START TASK INPUT
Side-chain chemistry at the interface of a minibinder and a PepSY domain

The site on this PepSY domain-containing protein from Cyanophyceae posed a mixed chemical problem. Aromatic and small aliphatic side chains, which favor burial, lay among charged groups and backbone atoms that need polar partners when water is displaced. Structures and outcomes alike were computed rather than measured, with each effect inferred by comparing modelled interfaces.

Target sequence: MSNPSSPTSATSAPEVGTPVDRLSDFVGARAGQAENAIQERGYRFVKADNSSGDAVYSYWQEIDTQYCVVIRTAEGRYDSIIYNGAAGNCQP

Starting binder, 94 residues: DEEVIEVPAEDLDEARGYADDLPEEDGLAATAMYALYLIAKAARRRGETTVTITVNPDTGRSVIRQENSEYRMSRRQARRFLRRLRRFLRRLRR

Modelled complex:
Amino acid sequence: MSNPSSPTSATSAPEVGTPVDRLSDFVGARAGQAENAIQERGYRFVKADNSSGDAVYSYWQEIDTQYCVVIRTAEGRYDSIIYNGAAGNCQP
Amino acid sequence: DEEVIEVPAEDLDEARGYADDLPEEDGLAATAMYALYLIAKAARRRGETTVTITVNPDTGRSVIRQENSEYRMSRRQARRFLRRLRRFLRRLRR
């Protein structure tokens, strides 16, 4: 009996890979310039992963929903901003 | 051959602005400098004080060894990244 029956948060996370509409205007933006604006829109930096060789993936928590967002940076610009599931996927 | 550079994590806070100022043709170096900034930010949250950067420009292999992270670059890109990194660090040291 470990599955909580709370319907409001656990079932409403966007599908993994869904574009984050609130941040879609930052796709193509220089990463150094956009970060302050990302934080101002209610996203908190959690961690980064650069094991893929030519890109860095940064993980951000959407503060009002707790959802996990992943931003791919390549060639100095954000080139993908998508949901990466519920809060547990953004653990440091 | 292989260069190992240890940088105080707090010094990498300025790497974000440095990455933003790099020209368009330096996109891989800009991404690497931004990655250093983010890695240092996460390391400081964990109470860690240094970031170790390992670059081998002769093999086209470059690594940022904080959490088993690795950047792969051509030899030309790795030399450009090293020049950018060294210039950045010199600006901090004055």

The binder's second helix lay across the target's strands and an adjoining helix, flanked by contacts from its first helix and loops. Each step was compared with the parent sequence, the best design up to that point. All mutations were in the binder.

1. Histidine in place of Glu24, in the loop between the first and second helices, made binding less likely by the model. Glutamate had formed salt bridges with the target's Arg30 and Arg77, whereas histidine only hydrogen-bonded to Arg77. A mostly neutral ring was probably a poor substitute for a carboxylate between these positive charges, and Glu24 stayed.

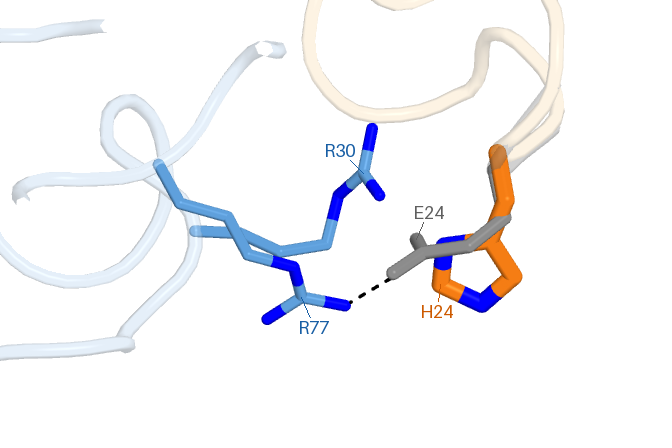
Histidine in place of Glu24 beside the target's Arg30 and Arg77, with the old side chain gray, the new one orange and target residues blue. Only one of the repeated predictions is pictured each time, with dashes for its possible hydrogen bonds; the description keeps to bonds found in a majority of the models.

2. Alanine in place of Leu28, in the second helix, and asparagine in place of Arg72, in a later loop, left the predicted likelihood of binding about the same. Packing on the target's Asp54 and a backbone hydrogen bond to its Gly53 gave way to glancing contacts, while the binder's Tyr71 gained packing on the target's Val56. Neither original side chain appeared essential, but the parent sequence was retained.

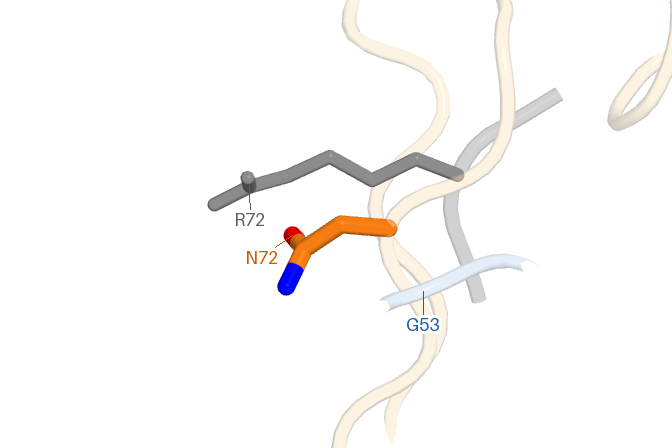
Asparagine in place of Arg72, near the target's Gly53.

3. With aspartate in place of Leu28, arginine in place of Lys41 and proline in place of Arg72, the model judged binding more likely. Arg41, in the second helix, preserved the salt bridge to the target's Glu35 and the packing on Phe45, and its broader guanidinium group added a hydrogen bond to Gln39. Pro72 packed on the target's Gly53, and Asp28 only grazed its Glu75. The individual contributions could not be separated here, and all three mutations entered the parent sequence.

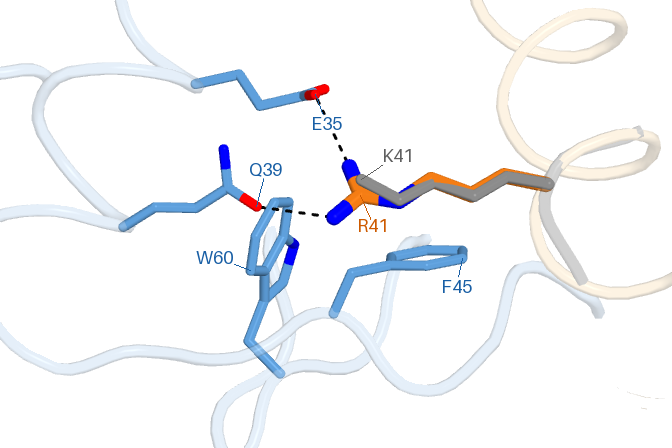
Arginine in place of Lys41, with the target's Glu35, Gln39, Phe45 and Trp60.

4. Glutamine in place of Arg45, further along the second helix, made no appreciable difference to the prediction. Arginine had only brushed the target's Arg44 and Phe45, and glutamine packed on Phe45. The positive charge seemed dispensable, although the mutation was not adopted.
END TASK INPUT
START TASK INPUT
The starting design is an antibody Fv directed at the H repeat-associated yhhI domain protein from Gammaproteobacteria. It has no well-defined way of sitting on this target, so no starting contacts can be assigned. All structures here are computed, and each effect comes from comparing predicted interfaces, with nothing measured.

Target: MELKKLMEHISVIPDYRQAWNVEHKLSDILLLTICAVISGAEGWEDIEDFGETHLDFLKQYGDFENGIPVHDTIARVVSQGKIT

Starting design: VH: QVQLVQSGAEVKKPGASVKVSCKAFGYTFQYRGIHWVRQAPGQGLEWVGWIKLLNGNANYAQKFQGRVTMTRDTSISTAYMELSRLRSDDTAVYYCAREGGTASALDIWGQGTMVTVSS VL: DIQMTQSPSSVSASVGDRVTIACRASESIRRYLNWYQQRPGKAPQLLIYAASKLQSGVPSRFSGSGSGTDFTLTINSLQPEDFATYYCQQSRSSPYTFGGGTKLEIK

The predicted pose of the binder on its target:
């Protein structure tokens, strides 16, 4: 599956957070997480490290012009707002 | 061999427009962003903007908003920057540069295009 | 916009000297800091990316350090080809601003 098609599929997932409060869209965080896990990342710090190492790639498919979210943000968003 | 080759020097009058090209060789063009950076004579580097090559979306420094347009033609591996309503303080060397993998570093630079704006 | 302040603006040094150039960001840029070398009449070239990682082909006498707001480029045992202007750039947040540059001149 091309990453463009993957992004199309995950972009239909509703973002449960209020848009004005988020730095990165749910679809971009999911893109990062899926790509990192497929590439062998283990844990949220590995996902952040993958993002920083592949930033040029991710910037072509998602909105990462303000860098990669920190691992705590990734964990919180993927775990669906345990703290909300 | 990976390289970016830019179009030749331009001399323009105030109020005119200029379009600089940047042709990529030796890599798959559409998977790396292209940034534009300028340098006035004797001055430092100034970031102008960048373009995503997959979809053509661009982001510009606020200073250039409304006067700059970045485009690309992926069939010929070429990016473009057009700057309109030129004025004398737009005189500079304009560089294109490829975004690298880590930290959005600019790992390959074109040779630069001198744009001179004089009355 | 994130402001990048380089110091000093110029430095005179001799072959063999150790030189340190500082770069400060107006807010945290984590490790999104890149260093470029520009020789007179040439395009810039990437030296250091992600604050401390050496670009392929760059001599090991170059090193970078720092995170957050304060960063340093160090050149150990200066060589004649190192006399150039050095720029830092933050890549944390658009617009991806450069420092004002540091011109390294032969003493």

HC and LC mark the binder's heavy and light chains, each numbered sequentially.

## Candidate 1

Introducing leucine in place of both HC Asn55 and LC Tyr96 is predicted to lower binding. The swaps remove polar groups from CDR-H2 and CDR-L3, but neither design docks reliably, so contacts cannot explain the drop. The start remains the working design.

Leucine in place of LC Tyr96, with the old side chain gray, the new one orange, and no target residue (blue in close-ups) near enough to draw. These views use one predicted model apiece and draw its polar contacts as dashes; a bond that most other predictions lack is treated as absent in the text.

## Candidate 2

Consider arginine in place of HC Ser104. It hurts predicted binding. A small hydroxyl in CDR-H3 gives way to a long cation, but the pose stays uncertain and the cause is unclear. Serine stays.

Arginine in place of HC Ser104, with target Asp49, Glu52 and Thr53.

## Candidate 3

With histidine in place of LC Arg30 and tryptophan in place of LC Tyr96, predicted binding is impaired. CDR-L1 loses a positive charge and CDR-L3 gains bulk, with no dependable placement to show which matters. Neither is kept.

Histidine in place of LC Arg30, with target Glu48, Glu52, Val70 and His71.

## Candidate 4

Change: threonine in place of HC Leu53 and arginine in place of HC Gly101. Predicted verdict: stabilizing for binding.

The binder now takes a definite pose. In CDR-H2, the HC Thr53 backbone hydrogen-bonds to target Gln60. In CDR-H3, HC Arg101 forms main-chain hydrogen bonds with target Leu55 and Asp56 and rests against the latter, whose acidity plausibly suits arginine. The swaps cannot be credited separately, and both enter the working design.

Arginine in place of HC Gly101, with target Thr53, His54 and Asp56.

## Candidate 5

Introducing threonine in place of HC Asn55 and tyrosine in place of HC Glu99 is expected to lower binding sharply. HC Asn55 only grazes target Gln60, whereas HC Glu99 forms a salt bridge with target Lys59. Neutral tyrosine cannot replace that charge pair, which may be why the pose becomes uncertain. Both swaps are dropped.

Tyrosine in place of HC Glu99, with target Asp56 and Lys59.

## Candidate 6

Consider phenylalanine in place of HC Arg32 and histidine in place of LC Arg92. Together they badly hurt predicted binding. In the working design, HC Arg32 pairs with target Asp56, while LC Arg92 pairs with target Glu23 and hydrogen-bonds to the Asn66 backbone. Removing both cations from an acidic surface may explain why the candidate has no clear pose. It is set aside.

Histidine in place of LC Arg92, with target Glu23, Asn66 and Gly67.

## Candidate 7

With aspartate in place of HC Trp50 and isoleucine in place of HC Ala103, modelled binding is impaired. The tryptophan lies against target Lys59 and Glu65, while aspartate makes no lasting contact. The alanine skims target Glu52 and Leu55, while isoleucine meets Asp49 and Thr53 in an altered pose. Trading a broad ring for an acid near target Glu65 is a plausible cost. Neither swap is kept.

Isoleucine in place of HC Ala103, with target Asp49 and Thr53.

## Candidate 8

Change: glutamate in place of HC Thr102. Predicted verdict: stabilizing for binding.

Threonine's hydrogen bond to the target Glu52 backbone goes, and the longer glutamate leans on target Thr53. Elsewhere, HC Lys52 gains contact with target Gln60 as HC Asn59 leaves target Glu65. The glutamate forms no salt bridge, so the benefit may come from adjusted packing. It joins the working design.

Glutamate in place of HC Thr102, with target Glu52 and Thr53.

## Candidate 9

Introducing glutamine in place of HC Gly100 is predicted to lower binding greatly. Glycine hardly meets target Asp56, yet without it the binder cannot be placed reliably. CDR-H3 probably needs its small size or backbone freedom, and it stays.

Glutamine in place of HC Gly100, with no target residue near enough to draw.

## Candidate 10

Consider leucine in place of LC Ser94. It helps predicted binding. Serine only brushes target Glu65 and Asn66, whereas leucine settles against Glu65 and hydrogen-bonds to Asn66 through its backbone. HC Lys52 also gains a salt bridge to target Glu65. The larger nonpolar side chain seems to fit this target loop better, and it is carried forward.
END TASK INPUT
EXERCISE GOAL :: Starting at the line that has "## Candidate 2" in the records above, restate word for word every line until the one that has "## Candidate 3", and include that one as well.

ANSWER BOX ::
## Candidate 2

Consider arginine in place of HC Ser104. It hurts predicted binding. A small hydroxyl in CDR-H3 gives way to a long cation, but the pose stays uncertain and the cause is unclear. Serine stays.

Arginine in place of HC Ser104, with target Asp49, Glu52 and Thr53.

## Candidate 3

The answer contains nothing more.